Prompt ▸ Write out, word for word, every line from the one where "Ile33→Leu near target Val79, Val81 and Gly86." occurs to the final line of the entries, and nothing beyond them.

BEGIN Provided data

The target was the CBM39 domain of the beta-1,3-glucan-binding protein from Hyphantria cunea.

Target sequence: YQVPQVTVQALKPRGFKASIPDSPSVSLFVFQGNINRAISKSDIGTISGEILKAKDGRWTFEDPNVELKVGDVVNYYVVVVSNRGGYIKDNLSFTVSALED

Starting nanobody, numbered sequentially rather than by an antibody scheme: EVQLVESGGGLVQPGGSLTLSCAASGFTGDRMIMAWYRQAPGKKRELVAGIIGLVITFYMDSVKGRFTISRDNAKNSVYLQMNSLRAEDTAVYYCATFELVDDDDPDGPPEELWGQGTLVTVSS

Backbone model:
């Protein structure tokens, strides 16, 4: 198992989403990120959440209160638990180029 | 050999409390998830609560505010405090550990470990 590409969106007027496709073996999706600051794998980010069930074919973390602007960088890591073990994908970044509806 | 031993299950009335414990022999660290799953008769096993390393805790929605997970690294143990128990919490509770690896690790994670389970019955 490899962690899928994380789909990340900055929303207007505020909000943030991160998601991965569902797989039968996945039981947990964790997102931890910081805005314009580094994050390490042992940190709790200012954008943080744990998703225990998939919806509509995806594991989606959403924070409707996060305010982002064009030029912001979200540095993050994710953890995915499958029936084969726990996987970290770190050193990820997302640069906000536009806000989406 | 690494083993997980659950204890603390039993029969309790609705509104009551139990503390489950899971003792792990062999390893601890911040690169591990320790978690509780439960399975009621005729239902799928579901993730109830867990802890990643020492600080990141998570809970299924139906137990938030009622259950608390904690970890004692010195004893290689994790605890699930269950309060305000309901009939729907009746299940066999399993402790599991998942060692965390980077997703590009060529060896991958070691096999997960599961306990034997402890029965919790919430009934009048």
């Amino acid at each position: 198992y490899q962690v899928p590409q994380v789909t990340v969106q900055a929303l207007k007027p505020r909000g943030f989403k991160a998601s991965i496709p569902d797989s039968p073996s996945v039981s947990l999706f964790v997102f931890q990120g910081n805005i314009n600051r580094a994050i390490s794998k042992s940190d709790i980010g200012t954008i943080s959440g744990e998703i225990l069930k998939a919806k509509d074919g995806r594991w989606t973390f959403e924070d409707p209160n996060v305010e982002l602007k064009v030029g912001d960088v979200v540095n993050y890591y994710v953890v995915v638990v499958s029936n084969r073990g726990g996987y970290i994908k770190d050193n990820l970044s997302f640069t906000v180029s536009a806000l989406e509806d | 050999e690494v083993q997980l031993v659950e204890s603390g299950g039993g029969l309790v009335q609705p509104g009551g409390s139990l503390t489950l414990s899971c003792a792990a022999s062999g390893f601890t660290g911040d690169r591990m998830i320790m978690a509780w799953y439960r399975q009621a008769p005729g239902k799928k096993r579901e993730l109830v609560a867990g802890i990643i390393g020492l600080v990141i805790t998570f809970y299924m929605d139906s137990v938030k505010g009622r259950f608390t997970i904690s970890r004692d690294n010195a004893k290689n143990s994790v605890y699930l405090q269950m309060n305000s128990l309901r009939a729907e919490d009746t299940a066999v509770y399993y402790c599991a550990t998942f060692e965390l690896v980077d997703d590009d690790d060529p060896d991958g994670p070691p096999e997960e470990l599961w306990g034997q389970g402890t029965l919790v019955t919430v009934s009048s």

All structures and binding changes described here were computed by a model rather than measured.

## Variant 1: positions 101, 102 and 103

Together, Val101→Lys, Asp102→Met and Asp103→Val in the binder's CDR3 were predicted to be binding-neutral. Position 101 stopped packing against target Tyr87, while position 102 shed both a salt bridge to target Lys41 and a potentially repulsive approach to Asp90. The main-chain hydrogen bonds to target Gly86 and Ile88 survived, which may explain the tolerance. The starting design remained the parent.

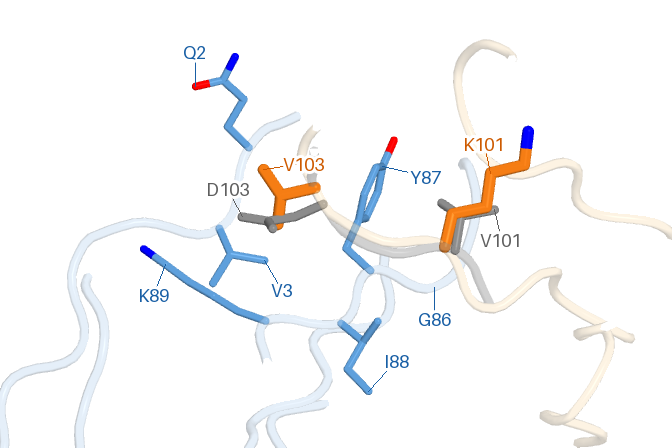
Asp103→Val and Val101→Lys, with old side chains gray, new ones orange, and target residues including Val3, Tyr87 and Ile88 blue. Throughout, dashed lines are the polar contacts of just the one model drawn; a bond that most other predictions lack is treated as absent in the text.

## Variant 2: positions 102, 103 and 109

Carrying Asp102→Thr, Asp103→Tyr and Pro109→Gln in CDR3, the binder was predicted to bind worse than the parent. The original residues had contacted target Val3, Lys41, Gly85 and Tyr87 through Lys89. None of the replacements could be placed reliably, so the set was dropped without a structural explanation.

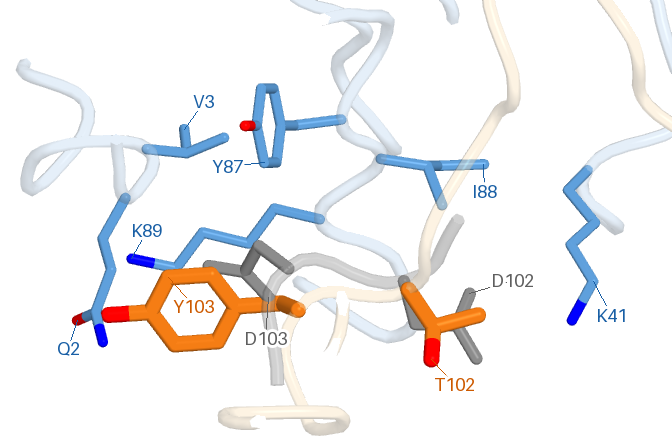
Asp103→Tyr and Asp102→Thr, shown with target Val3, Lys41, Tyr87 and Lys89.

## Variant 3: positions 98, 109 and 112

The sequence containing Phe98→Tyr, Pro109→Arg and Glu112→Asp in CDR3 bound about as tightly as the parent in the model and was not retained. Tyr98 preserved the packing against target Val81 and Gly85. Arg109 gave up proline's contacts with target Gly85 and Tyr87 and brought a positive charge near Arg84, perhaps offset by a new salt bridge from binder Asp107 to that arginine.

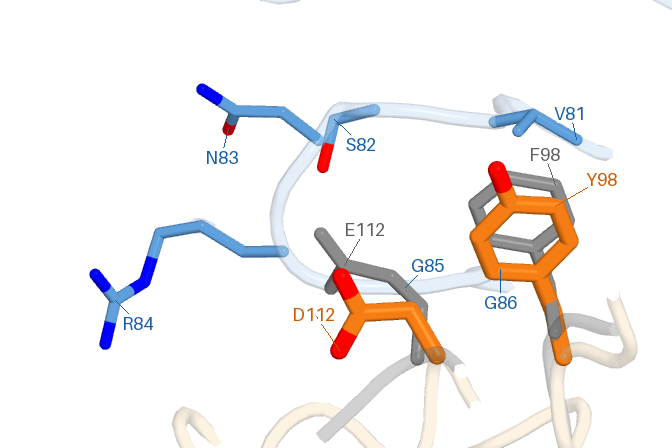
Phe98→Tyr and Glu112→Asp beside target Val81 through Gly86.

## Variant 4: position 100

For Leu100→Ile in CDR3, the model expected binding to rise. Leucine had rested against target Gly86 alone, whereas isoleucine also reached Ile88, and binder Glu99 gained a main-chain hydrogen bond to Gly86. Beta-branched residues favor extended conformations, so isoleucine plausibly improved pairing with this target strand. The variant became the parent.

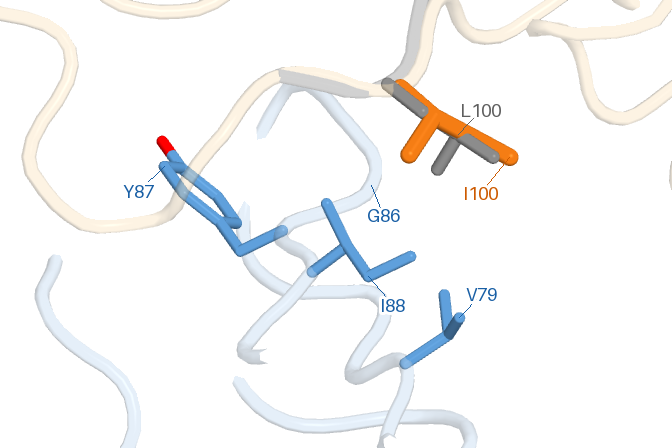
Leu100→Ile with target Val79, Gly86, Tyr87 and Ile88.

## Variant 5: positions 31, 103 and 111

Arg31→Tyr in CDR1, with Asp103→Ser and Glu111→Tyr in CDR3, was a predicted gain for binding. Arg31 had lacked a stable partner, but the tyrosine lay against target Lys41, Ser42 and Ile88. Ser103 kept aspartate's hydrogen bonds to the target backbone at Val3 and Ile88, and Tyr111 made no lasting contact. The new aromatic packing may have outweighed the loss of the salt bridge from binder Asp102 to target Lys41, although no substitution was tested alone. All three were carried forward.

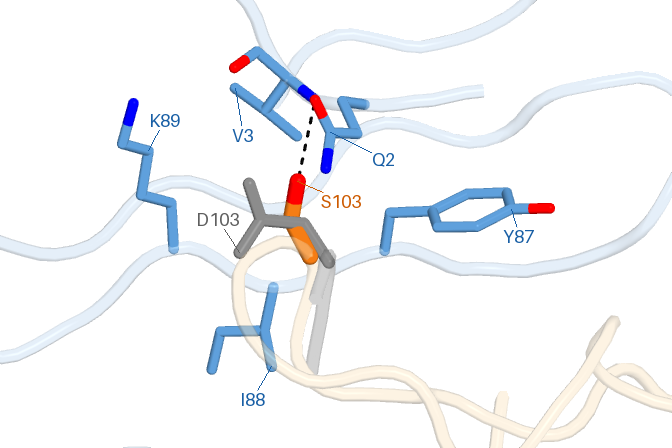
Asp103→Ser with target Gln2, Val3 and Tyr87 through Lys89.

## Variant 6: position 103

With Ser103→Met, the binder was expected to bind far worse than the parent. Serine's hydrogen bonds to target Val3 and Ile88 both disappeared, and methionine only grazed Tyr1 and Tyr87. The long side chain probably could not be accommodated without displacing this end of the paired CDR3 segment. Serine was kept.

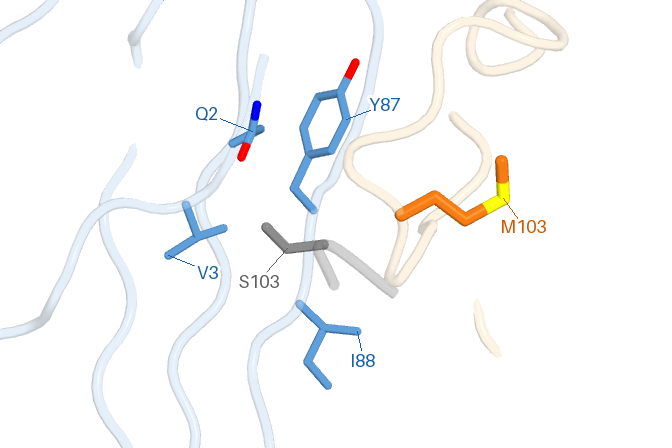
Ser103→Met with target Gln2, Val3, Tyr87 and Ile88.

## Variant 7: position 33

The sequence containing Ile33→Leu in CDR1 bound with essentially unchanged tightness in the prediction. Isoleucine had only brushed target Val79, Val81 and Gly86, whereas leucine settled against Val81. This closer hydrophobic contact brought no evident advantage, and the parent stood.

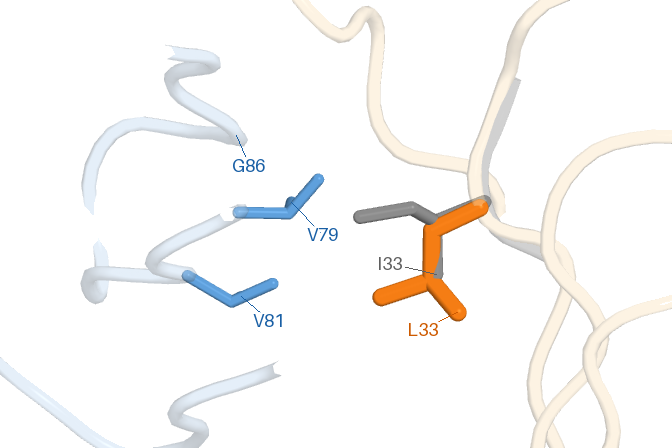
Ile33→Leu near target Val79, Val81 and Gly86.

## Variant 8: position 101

END Provided data

Reply ▸
Ile33→Leu near target Val79, Val81 and Gly86.

## Variant 8: position 101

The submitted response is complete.